▸ MATERIAL PROVIDED:
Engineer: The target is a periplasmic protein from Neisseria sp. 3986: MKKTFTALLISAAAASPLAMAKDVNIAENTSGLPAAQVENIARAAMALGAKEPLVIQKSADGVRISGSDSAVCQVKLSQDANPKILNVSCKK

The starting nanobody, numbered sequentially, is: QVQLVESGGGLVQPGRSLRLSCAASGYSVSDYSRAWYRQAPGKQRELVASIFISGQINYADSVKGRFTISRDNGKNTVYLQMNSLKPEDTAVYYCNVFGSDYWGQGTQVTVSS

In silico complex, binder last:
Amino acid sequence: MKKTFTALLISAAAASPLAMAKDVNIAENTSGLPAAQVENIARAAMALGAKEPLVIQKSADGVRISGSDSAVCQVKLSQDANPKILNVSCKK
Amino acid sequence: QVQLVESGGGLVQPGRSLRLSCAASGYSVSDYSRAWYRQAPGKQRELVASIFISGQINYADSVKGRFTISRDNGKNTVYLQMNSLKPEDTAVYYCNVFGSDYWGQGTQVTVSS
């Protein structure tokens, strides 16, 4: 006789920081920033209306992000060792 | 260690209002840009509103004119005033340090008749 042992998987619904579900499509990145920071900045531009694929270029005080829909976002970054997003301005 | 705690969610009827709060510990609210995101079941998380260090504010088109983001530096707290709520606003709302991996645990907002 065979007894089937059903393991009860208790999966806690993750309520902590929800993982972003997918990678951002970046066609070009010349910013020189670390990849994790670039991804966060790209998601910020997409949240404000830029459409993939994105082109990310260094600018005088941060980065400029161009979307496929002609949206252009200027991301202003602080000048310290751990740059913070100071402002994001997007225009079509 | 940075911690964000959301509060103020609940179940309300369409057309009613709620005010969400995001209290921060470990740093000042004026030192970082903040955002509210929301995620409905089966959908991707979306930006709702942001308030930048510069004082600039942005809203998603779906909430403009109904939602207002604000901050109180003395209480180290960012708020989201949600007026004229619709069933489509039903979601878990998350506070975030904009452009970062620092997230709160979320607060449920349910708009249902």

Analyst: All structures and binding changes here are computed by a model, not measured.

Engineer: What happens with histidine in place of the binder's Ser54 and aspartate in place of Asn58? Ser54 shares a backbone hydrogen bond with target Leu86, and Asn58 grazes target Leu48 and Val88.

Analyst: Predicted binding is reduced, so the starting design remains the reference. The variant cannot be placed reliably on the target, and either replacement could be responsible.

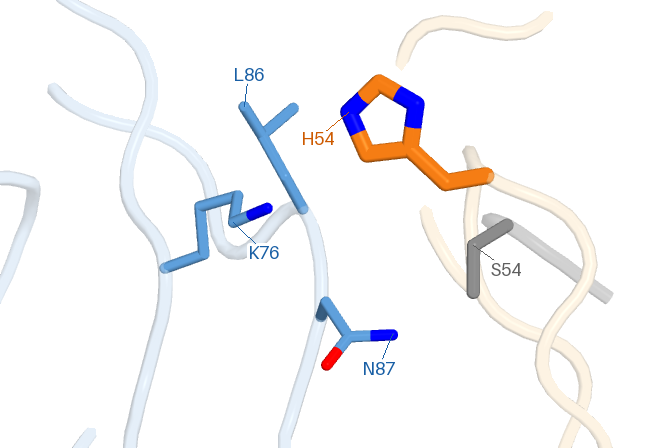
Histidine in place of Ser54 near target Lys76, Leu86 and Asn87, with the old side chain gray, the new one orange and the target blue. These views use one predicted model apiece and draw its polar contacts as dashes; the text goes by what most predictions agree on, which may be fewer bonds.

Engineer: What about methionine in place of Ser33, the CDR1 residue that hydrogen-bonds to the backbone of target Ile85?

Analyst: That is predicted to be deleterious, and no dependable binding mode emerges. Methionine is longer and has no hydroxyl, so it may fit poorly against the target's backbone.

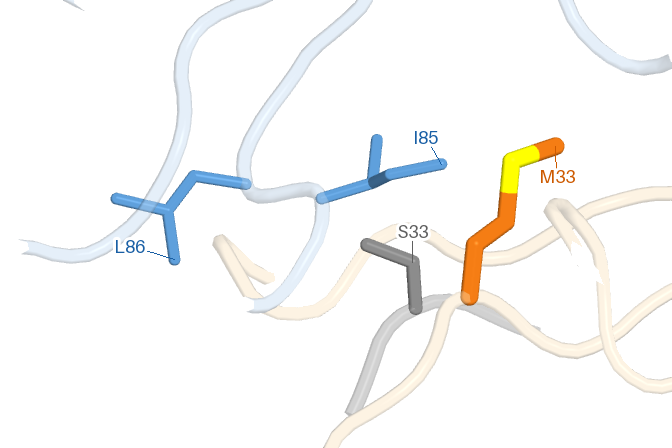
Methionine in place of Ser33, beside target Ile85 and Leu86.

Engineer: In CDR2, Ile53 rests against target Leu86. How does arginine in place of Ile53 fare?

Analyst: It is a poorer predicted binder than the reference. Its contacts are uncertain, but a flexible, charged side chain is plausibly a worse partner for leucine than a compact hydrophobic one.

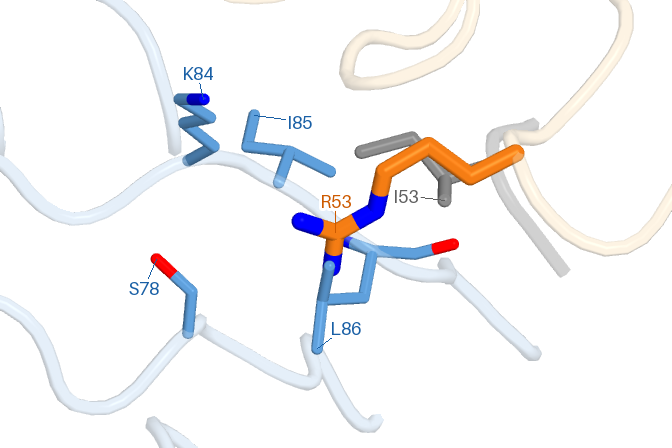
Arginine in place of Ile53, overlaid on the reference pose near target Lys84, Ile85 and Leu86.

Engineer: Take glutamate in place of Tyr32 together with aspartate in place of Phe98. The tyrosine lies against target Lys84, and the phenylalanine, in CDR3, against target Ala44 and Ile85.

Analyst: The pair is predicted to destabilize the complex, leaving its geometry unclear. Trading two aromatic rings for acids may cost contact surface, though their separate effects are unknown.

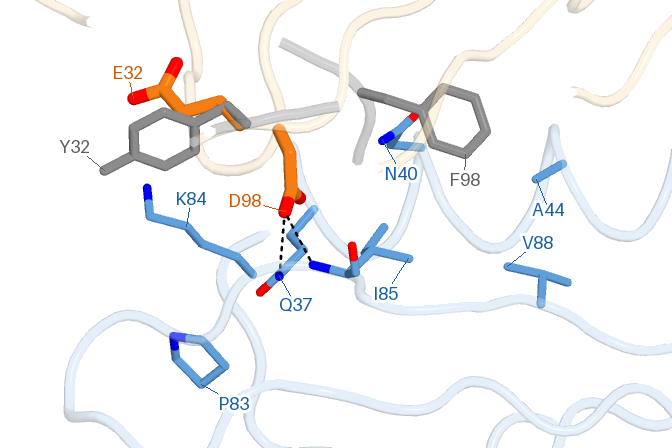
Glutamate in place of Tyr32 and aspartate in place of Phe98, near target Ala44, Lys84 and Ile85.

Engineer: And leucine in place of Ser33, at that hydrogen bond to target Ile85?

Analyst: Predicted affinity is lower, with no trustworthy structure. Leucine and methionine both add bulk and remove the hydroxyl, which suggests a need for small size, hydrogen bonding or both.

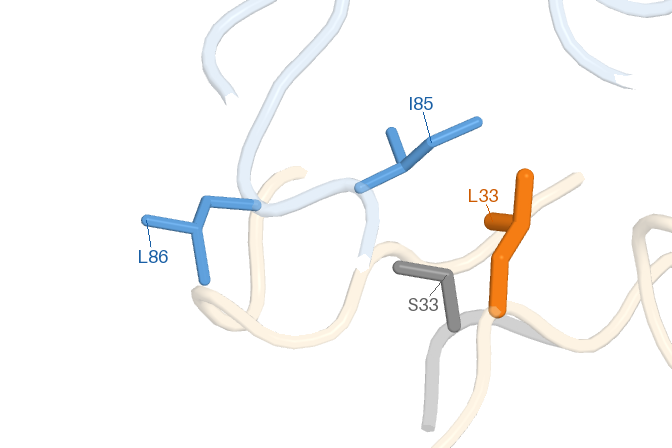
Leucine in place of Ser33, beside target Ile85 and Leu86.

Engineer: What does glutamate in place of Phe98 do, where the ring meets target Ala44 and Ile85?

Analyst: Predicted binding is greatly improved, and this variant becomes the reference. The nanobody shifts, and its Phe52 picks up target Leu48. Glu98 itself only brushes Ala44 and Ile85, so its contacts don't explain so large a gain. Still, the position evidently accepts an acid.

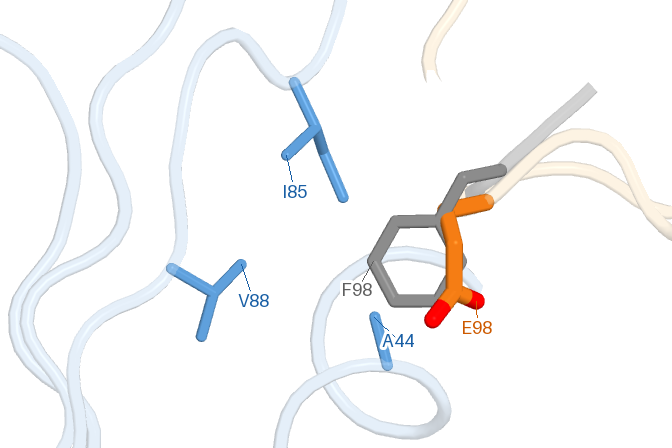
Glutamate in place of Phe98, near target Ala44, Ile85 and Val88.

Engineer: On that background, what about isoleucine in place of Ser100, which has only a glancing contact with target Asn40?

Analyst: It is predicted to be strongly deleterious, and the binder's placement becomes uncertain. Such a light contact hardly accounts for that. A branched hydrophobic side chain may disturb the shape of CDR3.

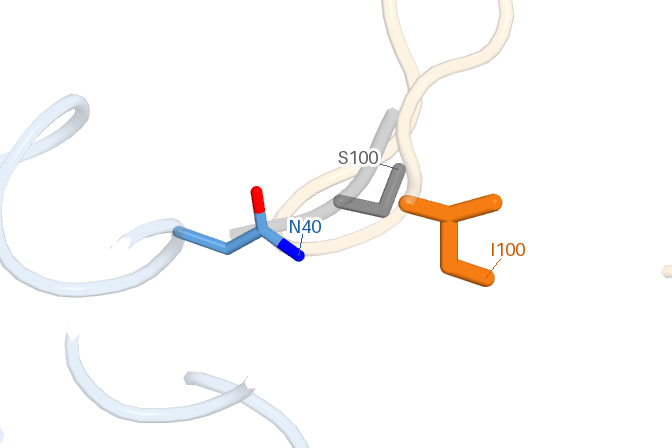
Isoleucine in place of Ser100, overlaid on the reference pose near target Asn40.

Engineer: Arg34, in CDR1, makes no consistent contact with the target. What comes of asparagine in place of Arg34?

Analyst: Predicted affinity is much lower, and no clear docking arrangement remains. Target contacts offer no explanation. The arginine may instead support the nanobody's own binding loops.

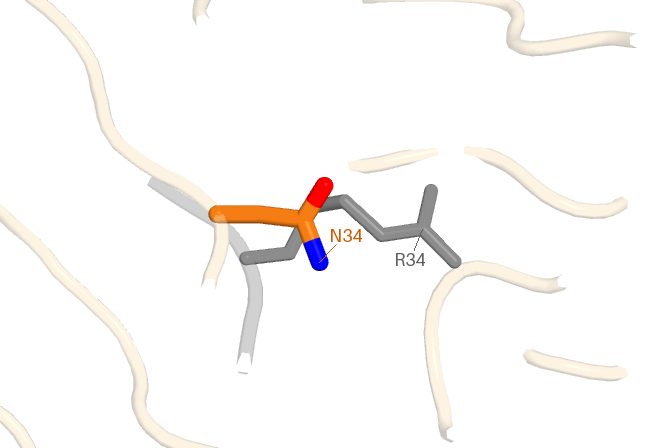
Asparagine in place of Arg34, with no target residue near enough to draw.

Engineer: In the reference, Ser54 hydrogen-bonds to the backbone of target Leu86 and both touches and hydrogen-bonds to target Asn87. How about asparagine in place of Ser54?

▸ TASK: Print the listing exactly, minus its pictures.

▸ EXPECTED OUTPUT:
Engineer: The target is a periplasmic protein from Neisseria sp. 3986: MKKTFTALLISAAAASPLAMAKDVNIAENTSGLPAAQVENIARAAMALGAKEPLVIQKSADGVRISGSDSAVCQVKLSQDANPKILNVSCKK

The starting nanobody, numbered sequentially, is: QVQLVESGGGLVQPGRSLRLSCAASGYSVSDYSRAWYRQAPGKQRELVASIFISGQINYADSVKGRFTISRDNGKNTVYLQMNSLKPEDTAVYYCNVFGSDYWGQGTQVTVSS

In silico complex, binder last:
Amino acid sequence: MKKTFTALLISAAAASPLAMAKDVNIAENTSGLPAAQVENIARAAMALGAKEPLVIQKSADGVRISGSDSAVCQVKLSQDANPKILNVSCKK
Amino acid sequence: QVQLVESGGGLVQPGRSLRLSCAASGYSVSDYSRAWYRQAPGKQRELVASIFISGQINYADSVKGRFTISRDNGKNTVYLQMNSLKPEDTAVYYCNVFGSDYWGQGTQVTVSS
């Protein structure tokens, strides 16, 4: 006789920081920033209306992000060792 | 260690209002840009509103004119005033340090008749 042992998987619904579900499509990145920071900045531009694929270029005080829909976002970054997003301005 | 705690969610009827709060510990609210995101079941998380260090504010088109983001530096707290709520606003709302991996645990907002 065979007894089937059903393991009860208790999966806690993750309520902590929800993982972003997918990678951002970046066609070009010349910013020189670390990849994790670039991804966060790209998601910020997409949240404000830029459409993939994105082109990310260094600018005088941060980065400029161009979307496929002609949206252009200027991301202003602080000048310290751990740059913070100071402002994001997007225009079509 | 940075911690964000959301509060103020609940179940309300369409057309009613709620005010969400995001209290921060470990740093000042004026030192970082903040955002509210929301995620409905089966959908991707979306930006709702942001308030930048510069004082600039942005809203998603779906909430403009109904939602207002604000901050109180003395209480180290960012708020989201949600007026004229619709069933489509039903979601878990998350506070975030904009452009970062620092997230709160979320607060449920349910708009249902």

Analyst: All structures and binding changes here are computed by a model, not measured.

Engineer: What happens with histidine in place of the binder's Ser54 and aspartate in place of Asn58? Ser54 shares a backbone hydrogen bond with target Leu86, and Asn58 grazes target Leu48 and Val88.

Analyst: Predicted binding is reduced, so the starting design remains the reference. The variant cannot be placed reliably on the target, and either replacement could be responsible.

Histidine in place of Ser54 near target Lys76, Leu86 and Asn87, with the old side chain gray, the new one orange and the target blue. These views use one predicted model apiece and draw its polar contacts as dashes; the text goes by what most predictions agree on, which may be fewer bonds.

Engineer: What about methionine in place of Ser33, the CDR1 residue that hydrogen-bonds to the backbone of target Ile85?

Analyst: That is predicted to be deleterious, and no dependable binding mode emerges. Methionine is longer and has no hydroxyl, so it may fit poorly against the target's backbone.

Methionine in place of Ser33, beside target Ile85 and Leu86.

Engineer: In CDR2, Ile53 rests against target Leu86. How does arginine in place of Ile53 fare?

Analyst: It is a poorer predicted binder than the reference. Its contacts are uncertain, but a flexible, charged side chain is plausibly a worse partner for leucine than a compact hydrophobic one.

Arginine in place of Ile53, overlaid on the reference pose near target Lys84, Ile85 and Leu86.

Engineer: Take glutamate in place of Tyr32 together with aspartate in place of Phe98. The tyrosine lies against target Lys84, and the phenylalanine, in CDR3, against target Ala44 and Ile85.

Analyst: The pair is predicted to destabilize the complex, leaving its geometry unclear. Trading two aromatic rings for acids may cost contact surface, though their separate effects are unknown.

Glutamate in place of Tyr32 and aspartate in place of Phe98, near target Ala44, Lys84 and Ile85.

Engineer: And leucine in place of Ser33, at that hydrogen bond to target Ile85?

Analyst: Predicted affinity is lower, with no trustworthy structure. Leucine and methionine both add bulk and remove the hydroxyl, which suggests a need for small size, hydrogen bonding or both.

Leucine in place of Ser33, beside target Ile85 and Leu86.

Engineer: What does glutamate in place of Phe98 do, where the ring meets target Ala44 and Ile85?

Analyst: Predicted binding is greatly improved, and this variant becomes the reference. The nanobody shifts, and its Phe52 picks up target Leu48. Glu98 itself only brushes Ala44 and Ile85, so its contacts don't explain so large a gain. Still, the position evidently accepts an acid.

Glutamate in place of Phe98, near target Ala44, Ile85 and Val88.

Engineer: On that background, what about isoleucine in place of Ser100, which has only a glancing contact with target Asn40?

Analyst: It is predicted to be strongly deleterious, and the binder's placement becomes uncertain. Such a light contact hardly accounts for that. A branched hydrophobic side chain may disturb the shape of CDR3.

Isoleucine in place of Ser100, overlaid on the reference pose near target Asn40.

Engineer: Arg34, in CDR1, makes no consistent contact with the target. What comes of asparagine in place of Arg34?

Analyst: Predicted affinity is much lower, and no clear docking arrangement remains. Target contacts offer no explanation. The arginine may instead support the nanobody's own binding loops.

Asparagine in place of Arg34, with no target residue near enough to draw.

Engineer: In the reference, Ser54 hydrogen-bonds to the backbone of target Leu86 and both touches and hydrogen-bonds to target Asn87. How about asparagine in place of Ser54?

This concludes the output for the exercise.